◆ Work to be completed: Please check every line of the listing for "first" and copy each line where it is found.

◆ Information:
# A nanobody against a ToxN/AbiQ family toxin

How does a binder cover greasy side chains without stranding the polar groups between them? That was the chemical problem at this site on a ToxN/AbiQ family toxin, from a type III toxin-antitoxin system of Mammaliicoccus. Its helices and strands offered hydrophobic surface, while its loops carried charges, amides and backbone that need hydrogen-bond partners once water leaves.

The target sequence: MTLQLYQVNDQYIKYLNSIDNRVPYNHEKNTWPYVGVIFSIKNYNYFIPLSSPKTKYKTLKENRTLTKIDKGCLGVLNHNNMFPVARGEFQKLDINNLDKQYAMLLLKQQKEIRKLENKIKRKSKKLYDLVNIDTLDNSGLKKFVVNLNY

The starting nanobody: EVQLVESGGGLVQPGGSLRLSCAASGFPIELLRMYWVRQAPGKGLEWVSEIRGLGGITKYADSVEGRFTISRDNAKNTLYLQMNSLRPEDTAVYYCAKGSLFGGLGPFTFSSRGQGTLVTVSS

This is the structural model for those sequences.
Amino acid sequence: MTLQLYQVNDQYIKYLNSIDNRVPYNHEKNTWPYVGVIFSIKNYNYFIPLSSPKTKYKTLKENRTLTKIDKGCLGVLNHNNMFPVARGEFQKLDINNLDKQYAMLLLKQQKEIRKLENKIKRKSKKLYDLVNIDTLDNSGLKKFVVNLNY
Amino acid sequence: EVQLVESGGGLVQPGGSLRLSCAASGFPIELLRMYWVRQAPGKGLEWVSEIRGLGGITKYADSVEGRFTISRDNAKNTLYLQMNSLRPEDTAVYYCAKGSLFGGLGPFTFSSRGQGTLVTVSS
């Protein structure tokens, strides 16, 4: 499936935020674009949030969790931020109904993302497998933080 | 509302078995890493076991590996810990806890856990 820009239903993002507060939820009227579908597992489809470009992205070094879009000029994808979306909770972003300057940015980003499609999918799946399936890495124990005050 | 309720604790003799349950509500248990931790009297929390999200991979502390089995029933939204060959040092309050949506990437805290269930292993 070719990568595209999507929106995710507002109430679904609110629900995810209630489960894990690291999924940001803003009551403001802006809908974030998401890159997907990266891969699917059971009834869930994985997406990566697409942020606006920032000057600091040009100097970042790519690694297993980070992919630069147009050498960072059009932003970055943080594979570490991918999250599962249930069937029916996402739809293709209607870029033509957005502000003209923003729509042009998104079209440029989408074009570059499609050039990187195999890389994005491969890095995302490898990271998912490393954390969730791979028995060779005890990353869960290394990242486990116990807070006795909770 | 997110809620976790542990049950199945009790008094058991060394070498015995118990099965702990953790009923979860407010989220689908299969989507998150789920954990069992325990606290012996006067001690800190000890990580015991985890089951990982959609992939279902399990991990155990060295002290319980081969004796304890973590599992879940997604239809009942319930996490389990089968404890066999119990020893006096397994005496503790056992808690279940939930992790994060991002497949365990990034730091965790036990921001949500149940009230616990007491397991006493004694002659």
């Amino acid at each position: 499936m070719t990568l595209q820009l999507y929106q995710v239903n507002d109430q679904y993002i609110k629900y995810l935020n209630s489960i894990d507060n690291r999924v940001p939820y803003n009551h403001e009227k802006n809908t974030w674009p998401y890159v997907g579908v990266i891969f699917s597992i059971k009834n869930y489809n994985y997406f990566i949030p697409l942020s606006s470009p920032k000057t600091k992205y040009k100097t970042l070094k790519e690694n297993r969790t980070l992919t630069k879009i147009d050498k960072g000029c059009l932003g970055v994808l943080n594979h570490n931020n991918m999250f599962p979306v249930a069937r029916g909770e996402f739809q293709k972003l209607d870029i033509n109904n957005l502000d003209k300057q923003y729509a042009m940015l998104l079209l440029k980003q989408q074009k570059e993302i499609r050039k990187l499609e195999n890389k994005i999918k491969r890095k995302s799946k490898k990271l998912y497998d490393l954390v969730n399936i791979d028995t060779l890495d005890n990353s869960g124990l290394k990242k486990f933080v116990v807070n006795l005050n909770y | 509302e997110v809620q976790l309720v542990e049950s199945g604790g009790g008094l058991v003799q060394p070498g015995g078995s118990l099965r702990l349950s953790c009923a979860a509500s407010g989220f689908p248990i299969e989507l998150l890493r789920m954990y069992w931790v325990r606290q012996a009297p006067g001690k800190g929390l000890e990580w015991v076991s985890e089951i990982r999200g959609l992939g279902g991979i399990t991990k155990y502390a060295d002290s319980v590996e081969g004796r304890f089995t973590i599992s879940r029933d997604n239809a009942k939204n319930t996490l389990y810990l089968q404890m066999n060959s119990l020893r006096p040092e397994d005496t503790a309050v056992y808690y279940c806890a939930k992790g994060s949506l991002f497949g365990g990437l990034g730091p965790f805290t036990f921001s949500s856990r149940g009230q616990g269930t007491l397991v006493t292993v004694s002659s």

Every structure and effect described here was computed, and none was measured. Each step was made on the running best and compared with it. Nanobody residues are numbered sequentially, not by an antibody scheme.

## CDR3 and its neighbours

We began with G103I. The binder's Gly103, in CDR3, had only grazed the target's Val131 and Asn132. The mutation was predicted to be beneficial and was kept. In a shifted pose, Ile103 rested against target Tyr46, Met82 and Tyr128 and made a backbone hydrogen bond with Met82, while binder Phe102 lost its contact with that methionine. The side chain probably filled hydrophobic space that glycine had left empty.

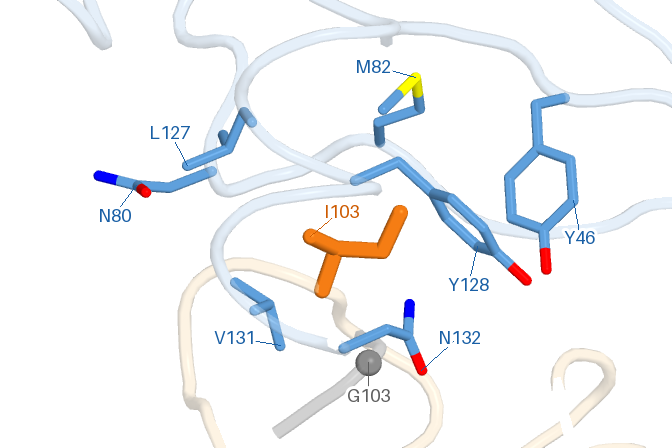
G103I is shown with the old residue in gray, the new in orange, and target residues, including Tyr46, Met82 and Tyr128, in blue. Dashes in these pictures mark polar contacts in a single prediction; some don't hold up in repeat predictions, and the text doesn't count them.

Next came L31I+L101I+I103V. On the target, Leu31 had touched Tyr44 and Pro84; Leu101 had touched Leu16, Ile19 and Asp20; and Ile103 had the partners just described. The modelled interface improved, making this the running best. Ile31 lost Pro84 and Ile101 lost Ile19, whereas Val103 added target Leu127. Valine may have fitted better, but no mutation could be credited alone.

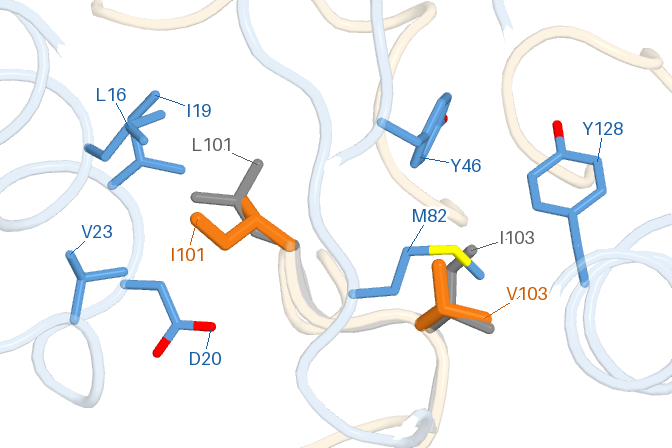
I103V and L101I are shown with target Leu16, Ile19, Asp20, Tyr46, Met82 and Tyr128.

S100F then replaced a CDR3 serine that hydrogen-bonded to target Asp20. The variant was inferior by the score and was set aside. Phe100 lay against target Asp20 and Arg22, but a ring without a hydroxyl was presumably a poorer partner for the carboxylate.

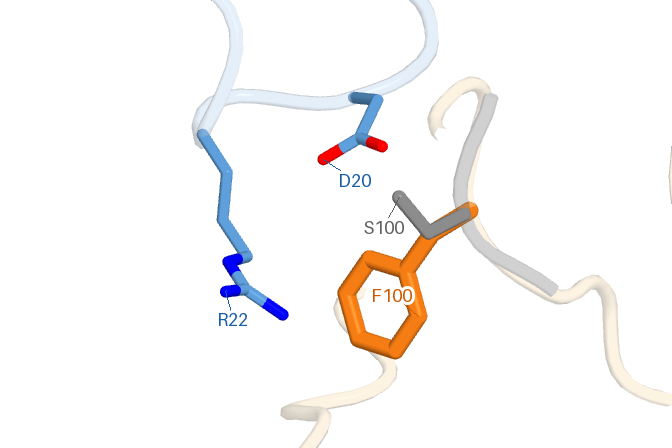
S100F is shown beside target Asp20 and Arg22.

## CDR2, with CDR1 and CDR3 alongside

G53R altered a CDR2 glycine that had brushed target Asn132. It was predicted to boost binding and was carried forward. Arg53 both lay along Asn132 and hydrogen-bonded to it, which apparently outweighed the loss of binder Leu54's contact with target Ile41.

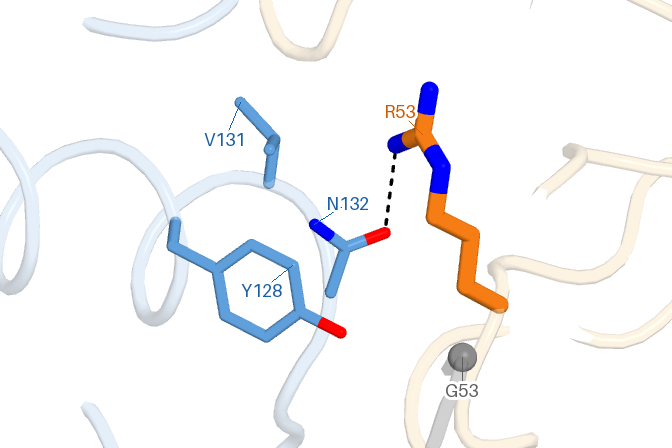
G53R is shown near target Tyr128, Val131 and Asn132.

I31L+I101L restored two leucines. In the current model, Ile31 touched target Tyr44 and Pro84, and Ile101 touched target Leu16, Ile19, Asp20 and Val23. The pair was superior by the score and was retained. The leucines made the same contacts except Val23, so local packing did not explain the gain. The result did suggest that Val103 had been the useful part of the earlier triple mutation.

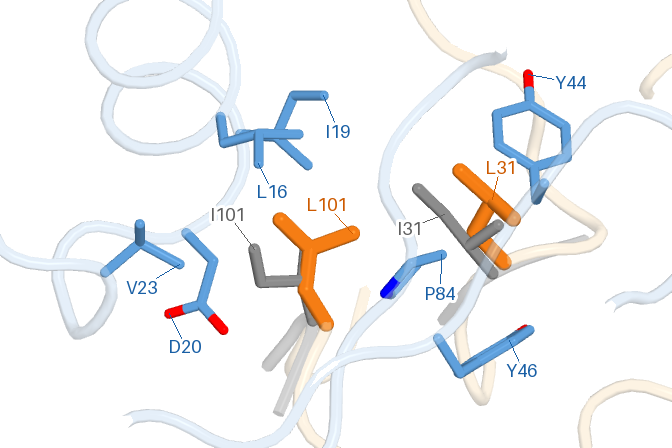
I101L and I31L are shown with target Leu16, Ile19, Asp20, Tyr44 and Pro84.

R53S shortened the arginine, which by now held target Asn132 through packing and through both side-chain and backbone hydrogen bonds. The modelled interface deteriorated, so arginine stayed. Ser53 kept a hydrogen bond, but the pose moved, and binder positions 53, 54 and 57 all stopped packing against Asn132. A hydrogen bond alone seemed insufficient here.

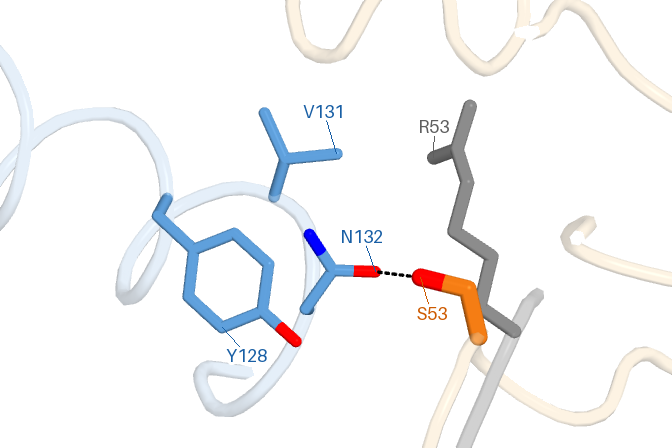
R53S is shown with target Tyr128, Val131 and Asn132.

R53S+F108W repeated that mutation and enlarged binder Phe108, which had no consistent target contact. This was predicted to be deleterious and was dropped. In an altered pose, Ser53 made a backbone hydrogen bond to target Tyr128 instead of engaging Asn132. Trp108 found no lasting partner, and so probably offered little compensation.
* * *
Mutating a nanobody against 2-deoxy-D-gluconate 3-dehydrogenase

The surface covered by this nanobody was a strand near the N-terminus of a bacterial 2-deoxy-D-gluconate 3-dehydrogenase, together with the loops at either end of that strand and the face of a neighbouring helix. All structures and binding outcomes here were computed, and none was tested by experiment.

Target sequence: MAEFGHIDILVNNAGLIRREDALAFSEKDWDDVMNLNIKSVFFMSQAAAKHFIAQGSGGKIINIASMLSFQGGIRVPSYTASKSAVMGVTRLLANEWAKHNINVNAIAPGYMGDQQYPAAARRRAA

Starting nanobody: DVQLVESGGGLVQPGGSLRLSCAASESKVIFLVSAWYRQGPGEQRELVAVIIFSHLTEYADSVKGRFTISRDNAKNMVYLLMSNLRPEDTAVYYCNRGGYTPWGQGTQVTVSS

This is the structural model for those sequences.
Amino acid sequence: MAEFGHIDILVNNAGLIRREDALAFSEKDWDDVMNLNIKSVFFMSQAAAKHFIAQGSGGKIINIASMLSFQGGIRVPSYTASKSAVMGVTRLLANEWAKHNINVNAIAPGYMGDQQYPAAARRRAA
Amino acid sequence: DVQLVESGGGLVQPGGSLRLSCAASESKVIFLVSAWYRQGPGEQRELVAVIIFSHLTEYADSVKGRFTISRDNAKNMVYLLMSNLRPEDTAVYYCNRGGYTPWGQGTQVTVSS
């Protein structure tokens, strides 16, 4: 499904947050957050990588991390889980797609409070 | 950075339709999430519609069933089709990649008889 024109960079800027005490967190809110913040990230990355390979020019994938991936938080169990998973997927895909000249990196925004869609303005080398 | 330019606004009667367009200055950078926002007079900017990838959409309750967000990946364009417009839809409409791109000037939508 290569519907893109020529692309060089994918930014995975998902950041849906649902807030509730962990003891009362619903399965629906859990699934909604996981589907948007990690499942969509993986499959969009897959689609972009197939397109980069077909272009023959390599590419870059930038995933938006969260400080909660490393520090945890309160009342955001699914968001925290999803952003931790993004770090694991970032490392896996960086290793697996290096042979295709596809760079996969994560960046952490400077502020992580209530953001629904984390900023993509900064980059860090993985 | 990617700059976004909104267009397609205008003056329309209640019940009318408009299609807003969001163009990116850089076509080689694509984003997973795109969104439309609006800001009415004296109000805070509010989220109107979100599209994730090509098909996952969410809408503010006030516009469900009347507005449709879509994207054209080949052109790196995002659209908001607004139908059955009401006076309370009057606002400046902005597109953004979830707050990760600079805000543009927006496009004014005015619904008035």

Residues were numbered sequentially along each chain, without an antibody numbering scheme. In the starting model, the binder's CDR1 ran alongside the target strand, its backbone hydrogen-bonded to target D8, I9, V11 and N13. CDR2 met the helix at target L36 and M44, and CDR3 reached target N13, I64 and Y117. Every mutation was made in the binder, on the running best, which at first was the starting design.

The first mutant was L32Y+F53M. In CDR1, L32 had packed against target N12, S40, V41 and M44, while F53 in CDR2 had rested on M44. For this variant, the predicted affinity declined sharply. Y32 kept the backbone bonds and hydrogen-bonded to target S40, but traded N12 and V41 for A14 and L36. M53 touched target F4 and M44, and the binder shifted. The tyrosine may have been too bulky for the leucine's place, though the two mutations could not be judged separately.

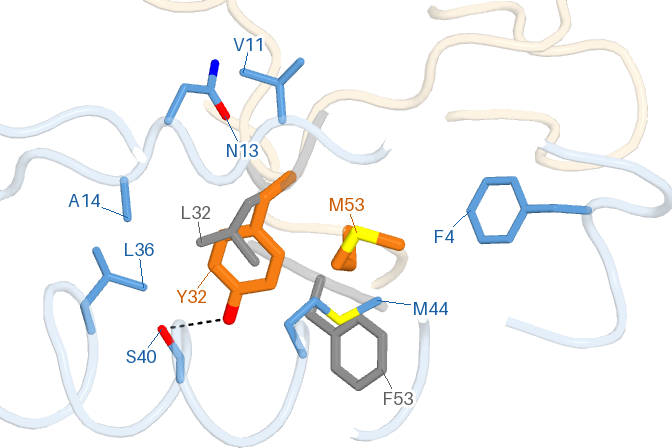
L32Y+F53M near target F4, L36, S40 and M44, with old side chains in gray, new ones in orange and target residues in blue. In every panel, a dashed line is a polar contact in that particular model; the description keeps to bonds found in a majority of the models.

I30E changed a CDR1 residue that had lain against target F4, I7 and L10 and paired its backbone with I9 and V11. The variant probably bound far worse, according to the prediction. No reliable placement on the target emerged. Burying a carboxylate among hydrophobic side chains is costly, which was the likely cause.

◆ The completed task:
Residues were numbered sequentially along each chain, without an antibody numbering scheme. In the starting model, the binder's CDR1 ran alongside the target strand, its backbone hydrogen-bonded to target D8, I9, V11 and N13. CDR2 met the helix at target L36 and M44, and CDR3 reached target N13, I64 and Y117. Every mutation was made in the binder, on the running best, which at first was the starting design.
The first mutant was L32Y+F53M. In CDR1, L32 had packed against target N12, S40, V41 and M44, while F53 in CDR2 had rested on M44. For this variant, the predicted affinity declined sharply. Y32 kept the backbone bonds and hydrogen-bonded to target S40, but traded N12 and V41 for A14 and L36. M53 touched target F4 and M44, and the binder shifted. The tyrosine may have been too bulky for the leucine's place, though the two mutations could not be judged separately.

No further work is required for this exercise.